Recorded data

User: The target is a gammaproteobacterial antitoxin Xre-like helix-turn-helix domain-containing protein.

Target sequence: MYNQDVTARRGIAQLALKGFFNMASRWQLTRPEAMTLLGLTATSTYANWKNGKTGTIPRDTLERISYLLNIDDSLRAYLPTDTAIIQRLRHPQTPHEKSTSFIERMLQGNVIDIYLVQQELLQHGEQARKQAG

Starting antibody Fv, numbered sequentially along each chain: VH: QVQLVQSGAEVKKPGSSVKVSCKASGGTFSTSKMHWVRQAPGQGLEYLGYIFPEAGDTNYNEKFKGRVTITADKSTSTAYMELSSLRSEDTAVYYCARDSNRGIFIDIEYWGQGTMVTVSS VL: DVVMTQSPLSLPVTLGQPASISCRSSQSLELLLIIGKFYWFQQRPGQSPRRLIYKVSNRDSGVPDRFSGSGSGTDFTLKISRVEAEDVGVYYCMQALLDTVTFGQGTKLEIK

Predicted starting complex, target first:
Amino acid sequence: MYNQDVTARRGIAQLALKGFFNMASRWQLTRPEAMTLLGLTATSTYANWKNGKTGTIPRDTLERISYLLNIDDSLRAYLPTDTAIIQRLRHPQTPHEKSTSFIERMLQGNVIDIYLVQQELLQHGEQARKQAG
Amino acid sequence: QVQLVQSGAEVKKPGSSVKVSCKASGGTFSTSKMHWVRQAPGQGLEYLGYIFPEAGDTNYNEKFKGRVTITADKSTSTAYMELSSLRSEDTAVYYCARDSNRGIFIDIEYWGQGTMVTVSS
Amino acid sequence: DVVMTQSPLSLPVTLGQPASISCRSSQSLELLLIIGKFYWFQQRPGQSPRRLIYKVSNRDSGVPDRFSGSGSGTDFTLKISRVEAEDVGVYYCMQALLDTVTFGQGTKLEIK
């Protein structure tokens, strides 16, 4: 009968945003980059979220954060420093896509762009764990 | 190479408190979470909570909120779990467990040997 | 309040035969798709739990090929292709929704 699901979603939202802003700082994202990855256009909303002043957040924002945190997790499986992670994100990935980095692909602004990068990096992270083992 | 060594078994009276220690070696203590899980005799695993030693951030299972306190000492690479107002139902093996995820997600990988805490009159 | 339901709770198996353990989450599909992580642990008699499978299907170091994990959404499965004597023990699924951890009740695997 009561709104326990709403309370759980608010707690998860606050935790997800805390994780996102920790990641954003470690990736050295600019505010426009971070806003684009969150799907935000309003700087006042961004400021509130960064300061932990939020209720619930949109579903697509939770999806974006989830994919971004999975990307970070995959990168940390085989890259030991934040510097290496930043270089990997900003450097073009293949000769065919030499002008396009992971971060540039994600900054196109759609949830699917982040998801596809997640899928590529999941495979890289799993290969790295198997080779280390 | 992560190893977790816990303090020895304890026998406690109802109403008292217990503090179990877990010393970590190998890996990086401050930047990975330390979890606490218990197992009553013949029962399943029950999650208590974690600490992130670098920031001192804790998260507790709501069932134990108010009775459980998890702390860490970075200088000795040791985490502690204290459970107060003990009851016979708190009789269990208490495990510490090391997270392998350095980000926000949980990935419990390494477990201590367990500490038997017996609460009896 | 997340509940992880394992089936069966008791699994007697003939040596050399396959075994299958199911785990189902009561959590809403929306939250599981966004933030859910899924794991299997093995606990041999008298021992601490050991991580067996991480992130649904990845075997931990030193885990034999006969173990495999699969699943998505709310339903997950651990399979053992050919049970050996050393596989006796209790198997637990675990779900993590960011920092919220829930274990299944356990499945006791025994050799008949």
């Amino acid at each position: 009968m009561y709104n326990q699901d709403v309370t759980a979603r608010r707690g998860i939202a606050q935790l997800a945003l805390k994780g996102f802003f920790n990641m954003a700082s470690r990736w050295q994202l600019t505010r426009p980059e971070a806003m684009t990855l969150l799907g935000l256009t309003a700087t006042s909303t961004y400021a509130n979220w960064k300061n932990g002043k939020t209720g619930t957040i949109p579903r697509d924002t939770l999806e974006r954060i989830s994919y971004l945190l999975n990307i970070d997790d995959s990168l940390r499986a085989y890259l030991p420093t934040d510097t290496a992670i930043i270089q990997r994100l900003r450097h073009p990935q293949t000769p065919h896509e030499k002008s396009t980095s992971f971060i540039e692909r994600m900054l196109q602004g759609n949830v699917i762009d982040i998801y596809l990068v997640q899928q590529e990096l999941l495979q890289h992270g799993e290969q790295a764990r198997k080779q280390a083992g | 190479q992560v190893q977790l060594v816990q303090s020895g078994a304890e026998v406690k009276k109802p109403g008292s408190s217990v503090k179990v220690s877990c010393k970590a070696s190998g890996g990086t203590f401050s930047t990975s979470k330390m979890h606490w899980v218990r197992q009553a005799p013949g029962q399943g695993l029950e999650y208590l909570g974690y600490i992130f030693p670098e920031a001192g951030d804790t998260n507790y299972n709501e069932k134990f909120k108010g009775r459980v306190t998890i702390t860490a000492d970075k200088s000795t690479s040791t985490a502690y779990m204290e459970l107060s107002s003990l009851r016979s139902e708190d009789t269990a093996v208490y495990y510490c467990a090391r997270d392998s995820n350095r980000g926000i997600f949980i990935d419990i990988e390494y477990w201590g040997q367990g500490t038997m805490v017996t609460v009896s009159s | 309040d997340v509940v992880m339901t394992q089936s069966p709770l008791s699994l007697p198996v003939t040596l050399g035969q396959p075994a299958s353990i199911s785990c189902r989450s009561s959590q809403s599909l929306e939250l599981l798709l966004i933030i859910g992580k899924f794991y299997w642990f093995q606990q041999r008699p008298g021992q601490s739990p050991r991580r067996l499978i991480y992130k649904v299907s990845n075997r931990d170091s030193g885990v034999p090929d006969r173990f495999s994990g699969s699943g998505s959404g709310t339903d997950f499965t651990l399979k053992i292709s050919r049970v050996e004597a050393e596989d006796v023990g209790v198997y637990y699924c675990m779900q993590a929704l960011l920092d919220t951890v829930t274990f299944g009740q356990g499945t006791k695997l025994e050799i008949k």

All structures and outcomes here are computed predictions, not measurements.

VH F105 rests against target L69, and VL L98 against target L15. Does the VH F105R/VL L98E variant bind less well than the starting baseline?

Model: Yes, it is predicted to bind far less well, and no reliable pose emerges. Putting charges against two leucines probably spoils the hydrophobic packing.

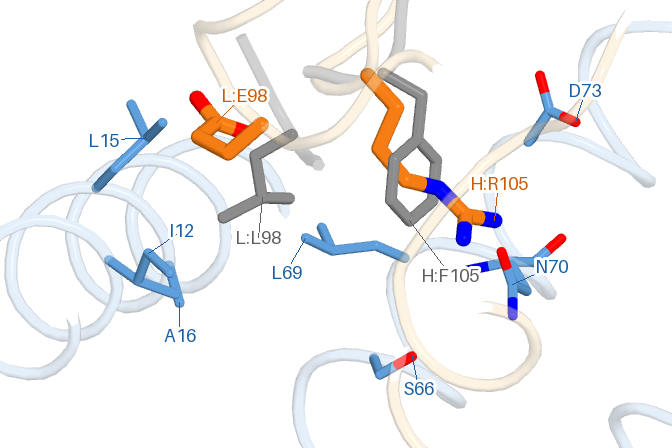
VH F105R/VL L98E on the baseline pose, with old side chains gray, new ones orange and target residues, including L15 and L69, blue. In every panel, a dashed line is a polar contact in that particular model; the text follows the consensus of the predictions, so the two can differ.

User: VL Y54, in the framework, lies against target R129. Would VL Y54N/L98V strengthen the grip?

Problem to work on
Once you have counted the lines of the records holding the string "well", state that number with no other words.

Solution
2